ASSIGNMENT:
Among the lines below, count those with "domain". Give only the number.

Dataset excerpts:
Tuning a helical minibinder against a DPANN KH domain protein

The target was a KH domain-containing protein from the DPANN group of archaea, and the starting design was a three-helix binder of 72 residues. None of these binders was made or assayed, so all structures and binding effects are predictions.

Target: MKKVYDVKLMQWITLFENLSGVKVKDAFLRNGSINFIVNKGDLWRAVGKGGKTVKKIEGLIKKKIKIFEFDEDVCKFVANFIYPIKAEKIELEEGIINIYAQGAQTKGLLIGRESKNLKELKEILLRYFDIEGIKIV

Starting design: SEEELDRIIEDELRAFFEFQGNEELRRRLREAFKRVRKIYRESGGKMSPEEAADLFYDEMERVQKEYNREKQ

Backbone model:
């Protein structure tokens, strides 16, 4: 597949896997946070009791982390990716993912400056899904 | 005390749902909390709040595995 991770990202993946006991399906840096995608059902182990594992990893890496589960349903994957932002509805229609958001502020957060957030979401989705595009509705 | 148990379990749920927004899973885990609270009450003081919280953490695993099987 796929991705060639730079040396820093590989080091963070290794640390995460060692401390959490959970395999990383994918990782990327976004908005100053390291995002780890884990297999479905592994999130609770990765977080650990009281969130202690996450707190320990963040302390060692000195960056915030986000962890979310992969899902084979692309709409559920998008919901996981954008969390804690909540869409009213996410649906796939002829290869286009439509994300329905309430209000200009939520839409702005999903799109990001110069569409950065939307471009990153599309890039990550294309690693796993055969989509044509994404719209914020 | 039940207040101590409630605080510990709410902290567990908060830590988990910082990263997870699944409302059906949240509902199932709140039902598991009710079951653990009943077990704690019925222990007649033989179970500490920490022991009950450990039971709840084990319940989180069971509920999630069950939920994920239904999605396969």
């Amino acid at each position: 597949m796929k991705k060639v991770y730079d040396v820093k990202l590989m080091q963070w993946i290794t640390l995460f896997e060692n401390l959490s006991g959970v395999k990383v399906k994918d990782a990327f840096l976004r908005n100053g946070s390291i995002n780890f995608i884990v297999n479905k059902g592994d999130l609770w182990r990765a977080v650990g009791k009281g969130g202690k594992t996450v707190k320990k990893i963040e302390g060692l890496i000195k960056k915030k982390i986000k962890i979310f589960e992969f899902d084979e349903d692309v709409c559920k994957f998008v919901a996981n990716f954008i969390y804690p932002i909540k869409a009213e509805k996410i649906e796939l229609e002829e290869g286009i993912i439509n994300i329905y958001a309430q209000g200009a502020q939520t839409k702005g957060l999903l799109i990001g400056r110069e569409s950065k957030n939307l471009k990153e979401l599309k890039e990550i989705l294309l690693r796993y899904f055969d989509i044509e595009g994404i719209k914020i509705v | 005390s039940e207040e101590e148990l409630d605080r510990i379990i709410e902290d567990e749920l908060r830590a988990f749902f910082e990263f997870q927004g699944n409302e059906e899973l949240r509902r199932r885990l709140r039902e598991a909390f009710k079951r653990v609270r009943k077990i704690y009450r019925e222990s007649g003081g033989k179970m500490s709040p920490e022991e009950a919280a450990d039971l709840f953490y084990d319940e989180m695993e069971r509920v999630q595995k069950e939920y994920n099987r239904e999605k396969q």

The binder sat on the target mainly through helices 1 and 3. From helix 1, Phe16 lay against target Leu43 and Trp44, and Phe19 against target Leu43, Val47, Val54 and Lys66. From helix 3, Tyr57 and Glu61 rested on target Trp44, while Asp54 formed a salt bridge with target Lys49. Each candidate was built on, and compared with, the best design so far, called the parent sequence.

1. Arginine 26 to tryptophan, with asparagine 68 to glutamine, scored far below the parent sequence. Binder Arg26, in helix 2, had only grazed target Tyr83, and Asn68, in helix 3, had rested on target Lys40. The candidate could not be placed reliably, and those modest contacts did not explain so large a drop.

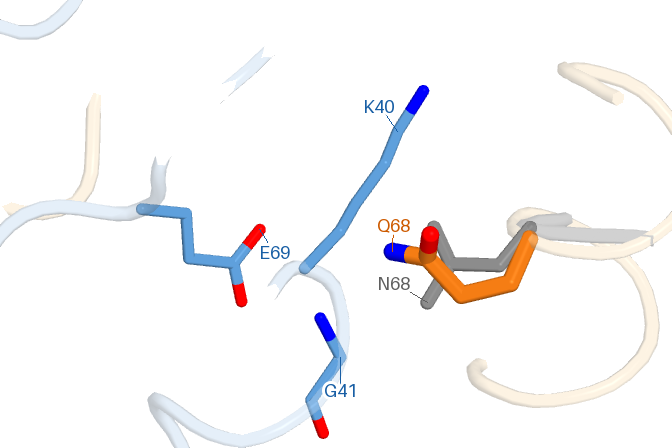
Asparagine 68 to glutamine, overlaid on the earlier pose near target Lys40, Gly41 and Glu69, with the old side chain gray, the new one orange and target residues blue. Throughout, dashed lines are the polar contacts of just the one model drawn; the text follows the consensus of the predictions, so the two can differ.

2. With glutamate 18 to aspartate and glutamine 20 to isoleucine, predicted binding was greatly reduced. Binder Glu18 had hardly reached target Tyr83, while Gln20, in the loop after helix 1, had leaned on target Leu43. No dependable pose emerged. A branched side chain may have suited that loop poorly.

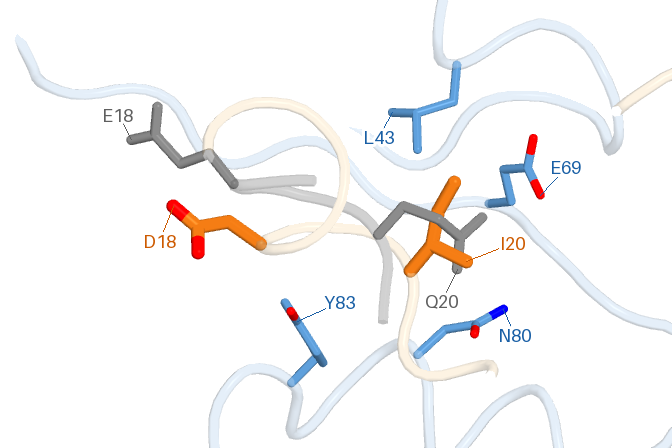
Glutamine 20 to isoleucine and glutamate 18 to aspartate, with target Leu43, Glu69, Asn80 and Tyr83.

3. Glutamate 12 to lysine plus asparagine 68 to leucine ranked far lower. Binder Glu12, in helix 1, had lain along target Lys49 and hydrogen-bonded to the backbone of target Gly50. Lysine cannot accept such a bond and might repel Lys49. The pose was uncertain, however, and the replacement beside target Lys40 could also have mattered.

EXERCISE OUTPUT:
2